(Entries taken from a collection)
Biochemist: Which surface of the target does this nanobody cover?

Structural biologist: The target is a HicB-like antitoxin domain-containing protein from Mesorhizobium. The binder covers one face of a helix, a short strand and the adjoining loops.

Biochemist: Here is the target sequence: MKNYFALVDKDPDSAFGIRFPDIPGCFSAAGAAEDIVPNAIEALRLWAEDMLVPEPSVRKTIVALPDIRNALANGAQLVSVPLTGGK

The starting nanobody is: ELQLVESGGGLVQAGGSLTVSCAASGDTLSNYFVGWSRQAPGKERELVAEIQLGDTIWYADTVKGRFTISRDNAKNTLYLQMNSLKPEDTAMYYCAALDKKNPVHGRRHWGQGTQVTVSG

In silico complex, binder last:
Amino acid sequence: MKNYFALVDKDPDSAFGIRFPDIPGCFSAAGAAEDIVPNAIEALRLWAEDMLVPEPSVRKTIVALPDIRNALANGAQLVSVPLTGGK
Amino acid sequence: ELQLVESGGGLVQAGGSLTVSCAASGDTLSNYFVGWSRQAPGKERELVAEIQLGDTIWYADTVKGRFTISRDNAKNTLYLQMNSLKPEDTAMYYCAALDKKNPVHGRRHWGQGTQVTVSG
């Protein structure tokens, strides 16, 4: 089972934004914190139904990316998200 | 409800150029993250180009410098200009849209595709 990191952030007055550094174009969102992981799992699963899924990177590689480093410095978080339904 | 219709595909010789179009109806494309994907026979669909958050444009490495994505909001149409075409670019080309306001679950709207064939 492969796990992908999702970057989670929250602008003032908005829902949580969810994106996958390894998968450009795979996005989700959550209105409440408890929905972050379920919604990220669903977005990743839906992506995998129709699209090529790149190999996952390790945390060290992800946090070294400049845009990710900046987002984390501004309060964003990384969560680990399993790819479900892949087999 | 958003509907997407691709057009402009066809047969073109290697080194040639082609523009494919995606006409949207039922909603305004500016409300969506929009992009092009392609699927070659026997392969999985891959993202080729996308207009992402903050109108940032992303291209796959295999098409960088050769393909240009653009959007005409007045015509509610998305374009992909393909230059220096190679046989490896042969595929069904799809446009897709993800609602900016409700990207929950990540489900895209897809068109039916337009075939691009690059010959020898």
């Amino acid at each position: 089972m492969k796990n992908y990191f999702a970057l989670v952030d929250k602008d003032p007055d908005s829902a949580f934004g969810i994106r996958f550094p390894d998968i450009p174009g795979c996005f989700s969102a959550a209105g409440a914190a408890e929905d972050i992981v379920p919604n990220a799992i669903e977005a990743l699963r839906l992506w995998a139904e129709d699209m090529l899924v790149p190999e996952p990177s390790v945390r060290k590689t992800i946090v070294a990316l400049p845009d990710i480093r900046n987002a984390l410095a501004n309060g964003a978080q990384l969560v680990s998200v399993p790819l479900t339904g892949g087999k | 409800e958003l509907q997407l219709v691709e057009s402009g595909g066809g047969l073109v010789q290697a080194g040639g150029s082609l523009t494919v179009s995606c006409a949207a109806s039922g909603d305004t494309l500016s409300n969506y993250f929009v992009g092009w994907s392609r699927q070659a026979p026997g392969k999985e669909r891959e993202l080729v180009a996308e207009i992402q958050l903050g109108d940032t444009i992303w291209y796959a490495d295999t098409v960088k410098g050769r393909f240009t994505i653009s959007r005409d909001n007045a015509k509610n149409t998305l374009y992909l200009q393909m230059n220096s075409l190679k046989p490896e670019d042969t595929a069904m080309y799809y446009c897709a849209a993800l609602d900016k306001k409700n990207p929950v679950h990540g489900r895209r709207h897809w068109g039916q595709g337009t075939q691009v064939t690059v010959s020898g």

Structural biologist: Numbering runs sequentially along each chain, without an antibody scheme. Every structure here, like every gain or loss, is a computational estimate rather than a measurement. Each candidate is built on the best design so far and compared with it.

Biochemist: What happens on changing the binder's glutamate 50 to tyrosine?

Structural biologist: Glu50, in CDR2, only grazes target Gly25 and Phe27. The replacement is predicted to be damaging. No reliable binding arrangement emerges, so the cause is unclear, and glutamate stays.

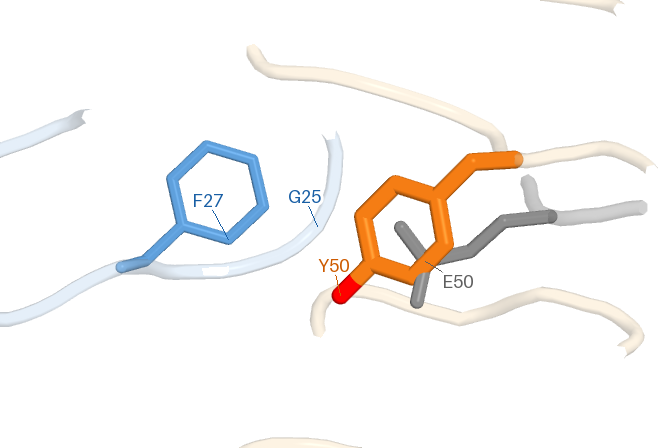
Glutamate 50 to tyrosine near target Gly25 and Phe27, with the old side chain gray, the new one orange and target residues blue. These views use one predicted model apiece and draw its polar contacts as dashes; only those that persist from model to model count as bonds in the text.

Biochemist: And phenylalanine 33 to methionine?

** What you need to do **
All of the records above are to be copied exactly, minus the pictures.

** Response to the exercise **
Biochemist: Which surface of the target does this nanobody cover?

Structural biologist: The target is a HicB-like antitoxin domain-containing protein from Mesorhizobium. The binder covers one face of a helix, a short strand and the adjoining loops.

Biochemist: Here is the target sequence: MKNYFALVDKDPDSAFGIRFPDIPGCFSAAGAAEDIVPNAIEALRLWAEDMLVPEPSVRKTIVALPDIRNALANGAQLVSVPLTGGK

The starting nanobody is: ELQLVESGGGLVQAGGSLTVSCAASGDTLSNYFVGWSRQAPGKERELVAEIQLGDTIWYADTVKGRFTISRDNAKNTLYLQMNSLKPEDTAMYYCAALDKKNPVHGRRHWGQGTQVTVSG

In silico complex, binder last:
Amino acid sequence: MKNYFALVDKDPDSAFGIRFPDIPGCFSAAGAAEDIVPNAIEALRLWAEDMLVPEPSVRKTIVALPDIRNALANGAQLVSVPLTGGK
Amino acid sequence: ELQLVESGGGLVQAGGSLTVSCAASGDTLSNYFVGWSRQAPGKERELVAEIQLGDTIWYADTVKGRFTISRDNAKNTLYLQMNSLKPEDTAMYYCAALDKKNPVHGRRHWGQGTQVTVSG
């Protein structure tokens, strides 16, 4: 089972934004914190139904990316998200 | 409800150029993250180009410098200009849209595709 990191952030007055550094174009969102992981799992699963899924990177590689480093410095978080339904 | 219709595909010789179009109806494309994907026979669909958050444009490495994505909001149409075409670019080309306001679950709207064939 492969796990992908999702970057989670929250602008003032908005829902949580969810994106996958390894998968450009795979996005989700959550209105409440408890929905972050379920919604990220669903977005990743839906992506995998129709699209090529790149190999996952390790945390060290992800946090070294400049845009990710900046987002984390501004309060964003990384969560680990399993790819479900892949087999 | 958003509907997407691709057009402009066809047969073109290697080194040639082609523009494919995606006409949207039922909603305004500016409300969506929009992009092009392609699927070659026997392969999985891959993202080729996308207009992402903050109108940032992303291209796959295999098409960088050769393909240009653009959007005409007045015509509610998305374009992909393909230059220096190679046989490896042969595929069904799809446009897709993800609602900016409700990207929950990540489900895209897809068109039916337009075939691009690059010959020898």
């Amino acid at each position: 089972m492969k796990n992908y990191f999702a970057l989670v952030d929250k602008d003032p007055d908005s829902a949580f934004g969810i994106r996958f550094p390894d998968i450009p174009g795979c996005f989700s969102a959550a209105g409440a914190a408890e929905d972050i992981v379920p919604n990220a799992i669903e977005a990743l699963r839906l992506w995998a139904e129709d699209m090529l899924v790149p190999e996952p990177s390790v945390r060290k590689t992800i946090v070294a990316l400049p845009d990710i480093r900046n987002a984390l410095a501004n309060g964003a978080q990384l969560v680990s998200v399993p790819l479900t339904g892949g087999k | 409800e958003l509907q997407l219709v691709e057009s402009g595909g066809g047969l073109v010789q290697a080194g040639g150029s082609l523009t494919v179009s995606c006409a949207a109806s039922g909603d305004t494309l500016s409300n969506y993250f929009v992009g092009w994907s392609r699927q070659a026979p026997g392969k999985e669909r891959e993202l080729v180009a996308e207009i992402q958050l903050g109108d940032t444009i992303w291209y796959a490495d295999t098409v960088k410098g050769r393909f240009t994505i653009s959007r005409d909001n007045a015509k509610n149409t998305l374009y992909l200009q393909m230059n220096s075409l190679k046989p490896e670019d042969t595929a069904m080309y799809y446009c897709a849209a993800l609602d900016k306001k409700n990207p929950v679950h990540g489900r895209r709207h897809w068109g039916q595709g337009t075939q691009v064939t690059v010959s020898g």

Structural biologist: Numbering runs sequentially along each chain, without an antibody scheme. Every structure here, like every gain or loss, is a computational estimate rather than a measurement. Each candidate is built on the best design so far and compared with it.

Biochemist: What happens on changing the binder's glutamate 50 to tyrosine?

Structural biologist: Glu50, in CDR2, only grazes target Gly25 and Phe27. The replacement is predicted to be damaging. No reliable binding arrangement emerges, so the cause is unclear, and glutamate stays.

Glutamate 50 to tyrosine near target Gly25 and Phe27, with the old side chain gray, the new one orange and target residues blue. These views use one predicted model apiece and draw its polar contacts as dashes; only those that persist from model to model count as bonds in the text.

Biochemist: And phenylalanine 33 to methionine?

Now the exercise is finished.